Дуся болтала без умолку. Сообщив Соне, что все мужчины суть дети большого размера, она в красках рассказала об их с Веселовским совместной прогулке, после чего свернула с уфологии на тему, куда более любимую всеми девушками на свете, и за полчаса поведала медсестре Богдановой перипетии своей непростой личной жизни.

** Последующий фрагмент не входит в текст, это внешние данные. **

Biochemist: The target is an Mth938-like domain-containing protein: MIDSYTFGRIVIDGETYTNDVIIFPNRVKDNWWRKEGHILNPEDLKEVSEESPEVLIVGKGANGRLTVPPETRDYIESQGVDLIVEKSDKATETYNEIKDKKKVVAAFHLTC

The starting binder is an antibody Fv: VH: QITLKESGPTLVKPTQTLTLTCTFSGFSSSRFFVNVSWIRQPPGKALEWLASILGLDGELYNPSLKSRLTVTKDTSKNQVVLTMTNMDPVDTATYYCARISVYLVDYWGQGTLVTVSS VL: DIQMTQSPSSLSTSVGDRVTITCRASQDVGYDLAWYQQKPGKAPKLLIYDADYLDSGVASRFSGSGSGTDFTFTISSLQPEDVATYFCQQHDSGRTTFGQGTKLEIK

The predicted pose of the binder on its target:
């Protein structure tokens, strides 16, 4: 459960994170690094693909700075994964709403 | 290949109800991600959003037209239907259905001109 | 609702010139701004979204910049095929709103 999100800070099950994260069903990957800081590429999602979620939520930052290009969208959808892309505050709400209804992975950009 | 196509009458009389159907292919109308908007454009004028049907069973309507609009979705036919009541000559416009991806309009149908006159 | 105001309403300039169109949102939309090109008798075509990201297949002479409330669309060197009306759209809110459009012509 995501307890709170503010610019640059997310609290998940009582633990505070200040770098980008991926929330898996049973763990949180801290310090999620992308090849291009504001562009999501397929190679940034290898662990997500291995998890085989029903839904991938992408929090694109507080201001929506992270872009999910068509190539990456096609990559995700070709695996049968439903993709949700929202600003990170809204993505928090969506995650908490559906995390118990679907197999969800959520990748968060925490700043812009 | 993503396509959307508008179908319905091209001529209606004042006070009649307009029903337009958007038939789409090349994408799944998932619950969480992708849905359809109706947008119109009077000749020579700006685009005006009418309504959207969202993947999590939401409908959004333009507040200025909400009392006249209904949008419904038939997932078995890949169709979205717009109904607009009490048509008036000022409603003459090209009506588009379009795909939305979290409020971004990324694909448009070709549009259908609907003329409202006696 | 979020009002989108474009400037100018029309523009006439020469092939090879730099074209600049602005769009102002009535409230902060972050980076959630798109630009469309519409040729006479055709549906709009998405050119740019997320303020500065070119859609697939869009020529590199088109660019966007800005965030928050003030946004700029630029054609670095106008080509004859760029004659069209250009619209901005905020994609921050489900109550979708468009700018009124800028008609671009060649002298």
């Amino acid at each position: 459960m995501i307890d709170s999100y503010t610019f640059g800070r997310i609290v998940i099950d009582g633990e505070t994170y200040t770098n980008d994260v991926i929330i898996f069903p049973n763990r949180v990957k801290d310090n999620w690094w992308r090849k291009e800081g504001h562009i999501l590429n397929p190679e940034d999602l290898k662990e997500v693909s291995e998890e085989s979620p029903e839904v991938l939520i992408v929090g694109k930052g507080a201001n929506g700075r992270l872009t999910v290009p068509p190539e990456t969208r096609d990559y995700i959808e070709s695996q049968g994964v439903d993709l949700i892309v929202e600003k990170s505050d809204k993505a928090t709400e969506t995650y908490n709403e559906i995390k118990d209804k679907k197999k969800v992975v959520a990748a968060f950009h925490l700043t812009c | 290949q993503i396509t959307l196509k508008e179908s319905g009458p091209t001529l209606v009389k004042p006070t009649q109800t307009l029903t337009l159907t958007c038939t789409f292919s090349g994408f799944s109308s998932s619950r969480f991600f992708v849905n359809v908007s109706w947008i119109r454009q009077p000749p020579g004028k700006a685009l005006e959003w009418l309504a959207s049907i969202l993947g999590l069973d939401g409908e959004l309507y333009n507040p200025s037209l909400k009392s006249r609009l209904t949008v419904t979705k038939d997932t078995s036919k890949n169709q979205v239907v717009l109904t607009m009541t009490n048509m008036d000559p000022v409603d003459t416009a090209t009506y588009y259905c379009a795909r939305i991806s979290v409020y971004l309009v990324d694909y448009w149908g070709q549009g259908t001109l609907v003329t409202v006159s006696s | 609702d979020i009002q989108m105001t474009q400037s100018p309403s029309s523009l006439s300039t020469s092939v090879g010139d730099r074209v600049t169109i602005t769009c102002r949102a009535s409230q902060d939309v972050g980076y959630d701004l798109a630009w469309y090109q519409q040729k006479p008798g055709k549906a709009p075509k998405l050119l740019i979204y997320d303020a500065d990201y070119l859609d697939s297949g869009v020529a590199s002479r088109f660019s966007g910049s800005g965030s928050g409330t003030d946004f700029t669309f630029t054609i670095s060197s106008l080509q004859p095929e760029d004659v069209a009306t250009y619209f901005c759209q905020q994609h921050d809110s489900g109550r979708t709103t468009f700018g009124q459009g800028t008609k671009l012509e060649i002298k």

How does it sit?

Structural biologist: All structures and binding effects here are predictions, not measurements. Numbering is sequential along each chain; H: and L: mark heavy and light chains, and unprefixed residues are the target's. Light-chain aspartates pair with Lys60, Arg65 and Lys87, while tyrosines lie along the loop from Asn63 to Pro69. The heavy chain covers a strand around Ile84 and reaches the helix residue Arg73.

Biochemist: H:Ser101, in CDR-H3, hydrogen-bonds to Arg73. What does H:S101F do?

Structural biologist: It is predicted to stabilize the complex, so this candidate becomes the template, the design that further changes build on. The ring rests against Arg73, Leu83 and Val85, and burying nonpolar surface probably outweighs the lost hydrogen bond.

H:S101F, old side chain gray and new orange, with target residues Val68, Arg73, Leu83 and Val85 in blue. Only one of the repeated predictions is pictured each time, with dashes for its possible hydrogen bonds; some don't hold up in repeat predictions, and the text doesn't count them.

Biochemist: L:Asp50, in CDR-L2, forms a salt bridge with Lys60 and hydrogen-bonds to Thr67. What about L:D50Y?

Первая несчастная любовь случилась с ней в третьем классе. Мальчика Андрея Слободская любила два года, искренне считала его вратарем своего сердца и принцем жизни, пока в один прекрасный день Андрей (не замечавший ни Дуси, ни ее чувств, и бегавший за толстопопой Светкой со второй парты) не издал посреди урока чудовищный громоподобный пук. В тот момент, когда Дуся поняла, что предмет ее романтической привязанности – живой мальчик, который иногда пукает, ходит в туалет и болеет ангиной, любовь умерла. Больше такого сильного и чистого чувства она ни к кому не испытывала. Зато чувства к Слободской испытывали окружающие мужчины. В основном – сумасшедшие или неполноценные. Среди Дусиных поклонников имелось два-три алкоголика, распространитель бульонных кубиков «Магги», корреспондент вечерней газеты, настолько тупой, что при виде его коллеги пламенной журналистки в ужасе разбегались, даже не считая нужным сослаться на неотложные дела. Этому придурку Слободская ответила взаимностью исключительно потому, что у него была очень красивая мясистая попка, а Дуся именно эту филейную часть в мужчинах ценила превыше всего.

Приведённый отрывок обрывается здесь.